Stored items:
►

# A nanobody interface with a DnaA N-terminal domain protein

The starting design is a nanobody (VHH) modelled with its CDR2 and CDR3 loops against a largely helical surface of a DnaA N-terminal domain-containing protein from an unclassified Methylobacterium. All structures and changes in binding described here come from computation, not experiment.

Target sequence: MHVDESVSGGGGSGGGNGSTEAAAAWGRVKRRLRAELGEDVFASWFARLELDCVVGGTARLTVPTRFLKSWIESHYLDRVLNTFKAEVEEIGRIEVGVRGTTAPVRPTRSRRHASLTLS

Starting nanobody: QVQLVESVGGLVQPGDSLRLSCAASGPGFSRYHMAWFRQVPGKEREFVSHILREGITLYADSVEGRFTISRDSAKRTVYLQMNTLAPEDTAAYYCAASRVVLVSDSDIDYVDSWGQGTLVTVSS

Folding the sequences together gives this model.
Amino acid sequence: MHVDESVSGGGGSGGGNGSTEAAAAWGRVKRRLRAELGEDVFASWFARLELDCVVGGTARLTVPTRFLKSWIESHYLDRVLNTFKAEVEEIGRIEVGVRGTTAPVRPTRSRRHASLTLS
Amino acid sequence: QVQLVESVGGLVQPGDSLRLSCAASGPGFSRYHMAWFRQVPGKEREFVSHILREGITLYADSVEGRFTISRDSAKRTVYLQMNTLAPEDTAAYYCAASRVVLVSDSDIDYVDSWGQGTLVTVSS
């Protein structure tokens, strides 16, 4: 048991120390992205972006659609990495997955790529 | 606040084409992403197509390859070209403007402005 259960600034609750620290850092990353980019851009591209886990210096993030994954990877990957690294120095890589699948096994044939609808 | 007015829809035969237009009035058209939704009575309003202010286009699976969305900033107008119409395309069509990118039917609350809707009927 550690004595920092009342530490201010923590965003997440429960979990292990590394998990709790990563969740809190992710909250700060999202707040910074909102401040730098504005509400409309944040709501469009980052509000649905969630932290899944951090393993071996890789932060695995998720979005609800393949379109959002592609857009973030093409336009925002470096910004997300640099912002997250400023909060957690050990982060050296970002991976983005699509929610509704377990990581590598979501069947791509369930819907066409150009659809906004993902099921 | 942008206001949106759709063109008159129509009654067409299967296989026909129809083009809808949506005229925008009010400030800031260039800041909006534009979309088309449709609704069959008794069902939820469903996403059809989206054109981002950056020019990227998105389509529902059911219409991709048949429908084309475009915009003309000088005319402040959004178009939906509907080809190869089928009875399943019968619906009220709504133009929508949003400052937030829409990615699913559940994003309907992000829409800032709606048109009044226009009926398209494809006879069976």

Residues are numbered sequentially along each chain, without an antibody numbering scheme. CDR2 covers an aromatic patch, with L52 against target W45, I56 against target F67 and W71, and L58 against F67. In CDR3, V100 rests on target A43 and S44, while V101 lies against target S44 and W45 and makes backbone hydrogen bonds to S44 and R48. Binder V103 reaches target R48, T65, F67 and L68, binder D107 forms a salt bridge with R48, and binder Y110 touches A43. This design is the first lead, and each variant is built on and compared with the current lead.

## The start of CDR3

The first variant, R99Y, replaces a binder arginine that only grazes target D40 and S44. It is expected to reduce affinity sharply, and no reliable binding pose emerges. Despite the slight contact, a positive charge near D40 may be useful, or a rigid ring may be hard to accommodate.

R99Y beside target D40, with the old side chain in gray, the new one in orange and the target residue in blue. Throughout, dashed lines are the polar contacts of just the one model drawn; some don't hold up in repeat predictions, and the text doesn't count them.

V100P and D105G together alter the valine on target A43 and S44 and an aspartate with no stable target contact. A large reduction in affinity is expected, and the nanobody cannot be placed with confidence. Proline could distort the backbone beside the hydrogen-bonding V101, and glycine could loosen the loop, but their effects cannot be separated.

◄

• **What needs to be done**
All lines above are to be transcribed exactly.

• **Answer section**
# A nanobody interface with a DnaA N-terminal domain protein

The starting design is a nanobody (VHH) modelled with its CDR2 and CDR3 loops against a largely helical surface of a DnaA N-terminal domain-containing protein from an unclassified Methylobacterium. All structures and changes in binding described here come from computation, not experiment.

Target sequence: MHVDESVSGGGGSGGGNGSTEAAAAWGRVKRRLRAELGEDVFASWFARLELDCVVGGTARLTVPTRFLKSWIESHYLDRVLNTFKAEVEEIGRIEVGVRGTTAPVRPTRSRRHASLTLS

Starting nanobody: QVQLVESVGGLVQPGDSLRLSCAASGPGFSRYHMAWFRQVPGKEREFVSHILREGITLYADSVEGRFTISRDSAKRTVYLQMNTLAPEDTAAYYCAASRVVLVSDSDIDYVDSWGQGTLVTVSS

Folding the sequences together gives this model.
Amino acid sequence: MHVDESVSGGGGSGGGNGSTEAAAAWGRVKRRLRAELGEDVFASWFARLELDCVVGGTARLTVPTRFLKSWIESHYLDRVLNTFKAEVEEIGRIEVGVRGTTAPVRPTRSRRHASLTLS
Amino acid sequence: QVQLVESVGGLVQPGDSLRLSCAASGPGFSRYHMAWFRQVPGKEREFVSHILREGITLYADSVEGRFTISRDSAKRTVYLQMNTLAPEDTAAYYCAASRVVLVSDSDIDYVDSWGQGTLVTVSS
């Protein structure tokens, strides 16, 4: 048991120390992205972006659609990495997955790529 | 606040084409992403197509390859070209403007402005 259960600034609750620290850092990353980019851009591209886990210096993030994954990877990957690294120095890589699948096994044939609808 | 007015829809035969237009009035058209939704009575309003202010286009699976969305900033107008119409395309069509990118039917609350809707009927 550690004595920092009342530490201010923590965003997440429960979990292990590394998990709790990563969740809190992710909250700060999202707040910074909102401040730098504005509400409309944040709501469009980052509000649905969630932290899944951090393993071996890789932060695995998720979005609800393949379109959002592609857009973030093409336009925002470096910004997300640099912002997250400023909060957690050990982060050296970002991976983005699509929610509704377990990581590598979501069947791509369930819907066409150009659809906004993902099921 | 942008206001949106759709063109008159129509009654067409299967296989026909129809083009809808949506005229925008009010400030800031260039800041909006534009979309088309449709609704069959008794069902939820469903996403059809989206054109981002950056020019990227998105389509529902059911219409991709048949429908084309475009915009003309000088005319402040959004178009939906509907080809190869089928009875399943019968619906009220709504133009929508949003400052937030829409990615699913559940994003309907992000829409800032709606048109009044226009009926398209494809006879069976």

Residues are numbered sequentially along each chain, without an antibody numbering scheme. CDR2 covers an aromatic patch, with L52 against target W45, I56 against target F67 and W71, and L58 against F67. In CDR3, V100 rests on target A43 and S44, while V101 lies against target S44 and W45 and makes backbone hydrogen bonds to S44 and R48. Binder V103 reaches target R48, T65, F67 and L68, binder D107 forms a salt bridge with R48, and binder Y110 touches A43. This design is the first lead, and each variant is built on and compared with the current lead.

## The start of CDR3

The first variant, R99Y, replaces a binder arginine that only grazes target D40 and S44. It is expected to reduce affinity sharply, and no reliable binding pose emerges. Despite the slight contact, a positive charge near D40 may be useful, or a rigid ring may be hard to accommodate.

R99Y beside target D40, with the old side chain in gray, the new one in orange and the target residue in blue. Throughout, dashed lines are the polar contacts of just the one model drawn; some don't hold up in repeat predictions, and the text doesn't count them.

V100P and D105G together alter the valine on target A43 and S44 and an aspartate with no stable target contact. A large reduction in affinity is expected, and the nanobody cannot be placed with confidence. Proline could distort the backbone beside the hydrogen-bonding V101, and glycine could loosen the loop, but their effects cannot be separated.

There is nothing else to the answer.